C. According to the above facts, the adoption consent of the defendants and the non-party 2 were intended to adopt the defendants to the non-party 1, and the non-party 2 and the non-party 1 also intended to adopt the defendants. Since the non-party 2 and the non-party 1 have been divorced, the adoption has been actually maintained a pro-friendly community relationship between the non-party 2 and the non-party 1 and the defendants. Thus, the report of birth against the defendants was made by the non-party 2 and the non-party 1 as the intent to establish a relationship with the defendants. Thus, even though the above birth was found in the form of the adoption, the adoption becomes effective, and the two-child relationship was established between the defendants and the non-party 1. Thus, the relationship between the two-child and the non-party 1 can be resolved by the dissolution of the adoptive relationship. Thus, the false child's birth report in this case can not be justified as the plaintiffs' claim to cancel the adoption relation with the parent-child relationship under the law.

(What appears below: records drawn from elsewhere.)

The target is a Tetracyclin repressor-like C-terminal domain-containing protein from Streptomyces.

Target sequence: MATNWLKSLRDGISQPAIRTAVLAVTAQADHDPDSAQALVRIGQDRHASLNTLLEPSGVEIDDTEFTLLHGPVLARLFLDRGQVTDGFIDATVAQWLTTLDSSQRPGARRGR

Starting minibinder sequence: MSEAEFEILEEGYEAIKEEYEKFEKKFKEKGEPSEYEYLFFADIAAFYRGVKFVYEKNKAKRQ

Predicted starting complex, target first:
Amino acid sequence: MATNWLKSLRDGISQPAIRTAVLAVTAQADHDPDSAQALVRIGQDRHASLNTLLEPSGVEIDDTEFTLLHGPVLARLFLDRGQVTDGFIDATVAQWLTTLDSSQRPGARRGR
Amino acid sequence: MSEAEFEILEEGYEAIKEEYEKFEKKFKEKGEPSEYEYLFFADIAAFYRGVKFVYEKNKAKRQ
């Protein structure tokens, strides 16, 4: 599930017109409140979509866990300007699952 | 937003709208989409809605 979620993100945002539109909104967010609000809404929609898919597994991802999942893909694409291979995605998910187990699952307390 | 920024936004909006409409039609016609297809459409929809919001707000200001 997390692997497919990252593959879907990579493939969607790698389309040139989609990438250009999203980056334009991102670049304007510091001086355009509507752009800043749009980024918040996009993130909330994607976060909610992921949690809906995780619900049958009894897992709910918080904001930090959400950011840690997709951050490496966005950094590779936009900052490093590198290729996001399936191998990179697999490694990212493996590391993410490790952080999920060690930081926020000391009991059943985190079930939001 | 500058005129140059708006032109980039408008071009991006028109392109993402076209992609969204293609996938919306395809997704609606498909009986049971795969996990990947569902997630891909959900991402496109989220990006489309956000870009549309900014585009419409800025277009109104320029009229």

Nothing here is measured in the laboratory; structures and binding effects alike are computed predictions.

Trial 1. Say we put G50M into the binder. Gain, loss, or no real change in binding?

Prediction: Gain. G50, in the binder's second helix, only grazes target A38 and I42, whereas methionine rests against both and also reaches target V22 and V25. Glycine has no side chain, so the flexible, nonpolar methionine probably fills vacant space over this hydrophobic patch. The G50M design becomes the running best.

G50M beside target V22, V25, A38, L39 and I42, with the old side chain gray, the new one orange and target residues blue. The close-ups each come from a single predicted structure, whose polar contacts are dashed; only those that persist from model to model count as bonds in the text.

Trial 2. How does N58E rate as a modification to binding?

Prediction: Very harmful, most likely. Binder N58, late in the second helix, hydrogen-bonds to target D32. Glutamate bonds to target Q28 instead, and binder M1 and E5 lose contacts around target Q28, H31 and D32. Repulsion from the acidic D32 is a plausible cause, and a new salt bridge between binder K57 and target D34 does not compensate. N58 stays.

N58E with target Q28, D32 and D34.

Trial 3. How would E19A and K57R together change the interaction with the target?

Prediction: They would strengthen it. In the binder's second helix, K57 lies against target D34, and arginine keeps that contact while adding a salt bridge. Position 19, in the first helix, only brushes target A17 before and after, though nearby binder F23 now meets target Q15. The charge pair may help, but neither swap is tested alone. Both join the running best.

2. Judgment on the conjunctive claim

A. The plaintiffs are the conjunctive claim of this case. The above non-party 1 demanded that the non-party 2, who is the husband, should be registered as the husband of this case as the non-party 1, and did not refuse it only against his own will. After that, the non-party 2 did not unilaterally report the defendant 2 as the father of this case. Thus, the non-party 1 did not intend to adopt the defendants. Since the non-party 1 did not intend to adopt the defendants, the non-party 1 and the non-party 1 did not have any adoptive relation. Thus, the defendants and the non-party 1 claim to confirm it, but the non-party 1 and the defendants were established as the two mother-child relationship. Thus, the above plaintiffs' assertion is without merit.

B. Furthermore, even if the two-child relationship was established between Nonparty 1 and the Defendants, the two-child relationship shall be extinguished if the two-child relationship was divorced by the adoptive parent and the two-child relationship became extinct. Thus, Nonparty 1 asserts that the two-child relationship between Nonparty 1 and the Defendants was extinguished since Nonparty 2 divorced from Nonparty 2 on February 17, 1984 and Nonparty 2 left Nonparty 2’sA.

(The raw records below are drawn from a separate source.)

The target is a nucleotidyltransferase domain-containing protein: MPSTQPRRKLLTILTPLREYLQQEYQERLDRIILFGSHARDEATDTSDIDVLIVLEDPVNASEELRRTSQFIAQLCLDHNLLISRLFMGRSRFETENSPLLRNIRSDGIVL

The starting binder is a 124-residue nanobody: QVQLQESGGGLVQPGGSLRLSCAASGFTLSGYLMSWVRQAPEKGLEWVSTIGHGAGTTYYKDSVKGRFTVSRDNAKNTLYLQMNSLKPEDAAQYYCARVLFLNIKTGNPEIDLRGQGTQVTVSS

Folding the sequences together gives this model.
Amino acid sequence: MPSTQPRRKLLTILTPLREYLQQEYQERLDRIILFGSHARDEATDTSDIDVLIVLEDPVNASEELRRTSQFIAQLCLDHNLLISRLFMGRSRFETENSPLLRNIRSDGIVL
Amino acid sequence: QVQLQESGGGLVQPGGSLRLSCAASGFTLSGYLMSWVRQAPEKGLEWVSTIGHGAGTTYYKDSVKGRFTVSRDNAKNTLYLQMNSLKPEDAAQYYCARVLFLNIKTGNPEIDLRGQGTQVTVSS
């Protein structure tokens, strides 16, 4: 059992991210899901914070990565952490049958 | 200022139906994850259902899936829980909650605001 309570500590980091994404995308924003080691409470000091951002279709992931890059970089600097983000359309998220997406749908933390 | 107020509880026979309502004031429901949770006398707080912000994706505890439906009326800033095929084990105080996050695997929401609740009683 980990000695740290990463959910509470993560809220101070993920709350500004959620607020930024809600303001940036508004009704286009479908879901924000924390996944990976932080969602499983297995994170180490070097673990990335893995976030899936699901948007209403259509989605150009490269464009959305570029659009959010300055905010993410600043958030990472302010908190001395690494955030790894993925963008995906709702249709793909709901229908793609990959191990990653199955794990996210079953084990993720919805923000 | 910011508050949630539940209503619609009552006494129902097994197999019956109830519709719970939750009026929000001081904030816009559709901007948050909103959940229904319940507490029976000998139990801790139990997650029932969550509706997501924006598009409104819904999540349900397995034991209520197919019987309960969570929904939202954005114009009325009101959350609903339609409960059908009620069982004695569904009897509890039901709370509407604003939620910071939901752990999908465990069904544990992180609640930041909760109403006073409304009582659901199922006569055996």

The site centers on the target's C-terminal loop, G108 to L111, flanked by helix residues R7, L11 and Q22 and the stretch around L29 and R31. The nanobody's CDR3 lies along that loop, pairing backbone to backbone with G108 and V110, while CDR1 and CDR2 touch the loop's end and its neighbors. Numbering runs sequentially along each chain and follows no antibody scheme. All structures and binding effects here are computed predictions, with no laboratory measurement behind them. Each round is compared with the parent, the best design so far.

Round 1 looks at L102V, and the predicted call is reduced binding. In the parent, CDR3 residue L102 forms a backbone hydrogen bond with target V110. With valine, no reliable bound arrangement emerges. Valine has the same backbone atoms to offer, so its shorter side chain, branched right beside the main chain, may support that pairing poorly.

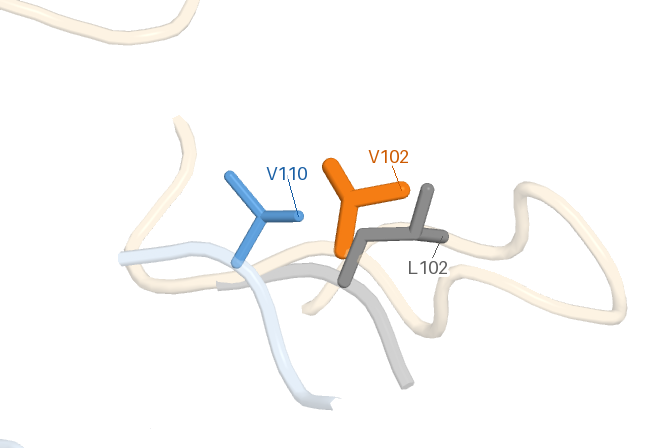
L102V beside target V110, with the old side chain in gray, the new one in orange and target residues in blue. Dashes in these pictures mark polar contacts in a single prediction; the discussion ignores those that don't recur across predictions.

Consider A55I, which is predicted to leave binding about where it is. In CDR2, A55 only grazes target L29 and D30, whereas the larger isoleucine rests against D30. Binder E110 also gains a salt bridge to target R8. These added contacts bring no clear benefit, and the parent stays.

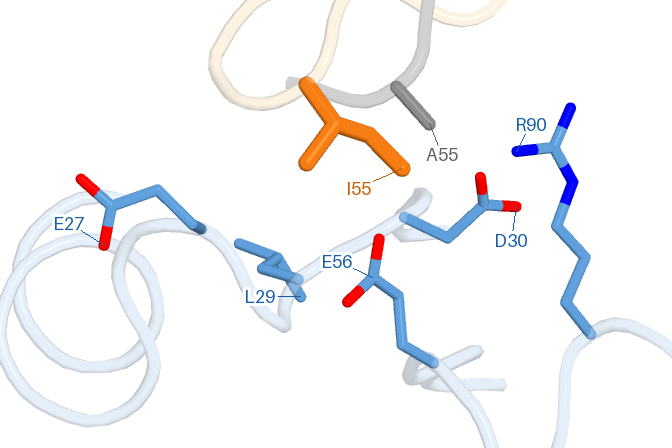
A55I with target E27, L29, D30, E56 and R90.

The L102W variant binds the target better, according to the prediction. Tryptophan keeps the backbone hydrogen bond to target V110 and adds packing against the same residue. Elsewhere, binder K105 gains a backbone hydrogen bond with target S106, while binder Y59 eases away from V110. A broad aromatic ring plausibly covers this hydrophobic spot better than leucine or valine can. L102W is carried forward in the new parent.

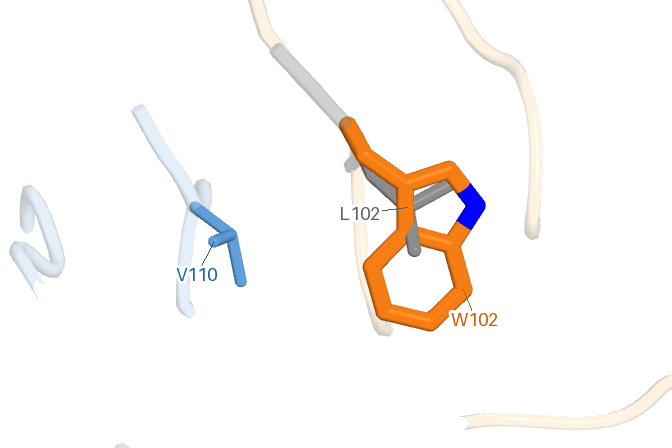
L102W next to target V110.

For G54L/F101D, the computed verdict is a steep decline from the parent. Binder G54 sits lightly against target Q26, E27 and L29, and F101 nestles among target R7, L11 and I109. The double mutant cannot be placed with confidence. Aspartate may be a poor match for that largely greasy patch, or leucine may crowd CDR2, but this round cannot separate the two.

However, the extinction of the relationship due to adoption shall terminate only due to the annulment or dissolution of adoption, and the issue of whether the adoptive parent is in the same family register shall not affect any effect on the adoption relationship. Therefore, the above assertion by the plaintiffs is without merit.

3. Conclusion

Therefore, all of the plaintiffs' primary and conjunctive claims of this case are dismissed as they are without merit. It is so decided as per Disposition.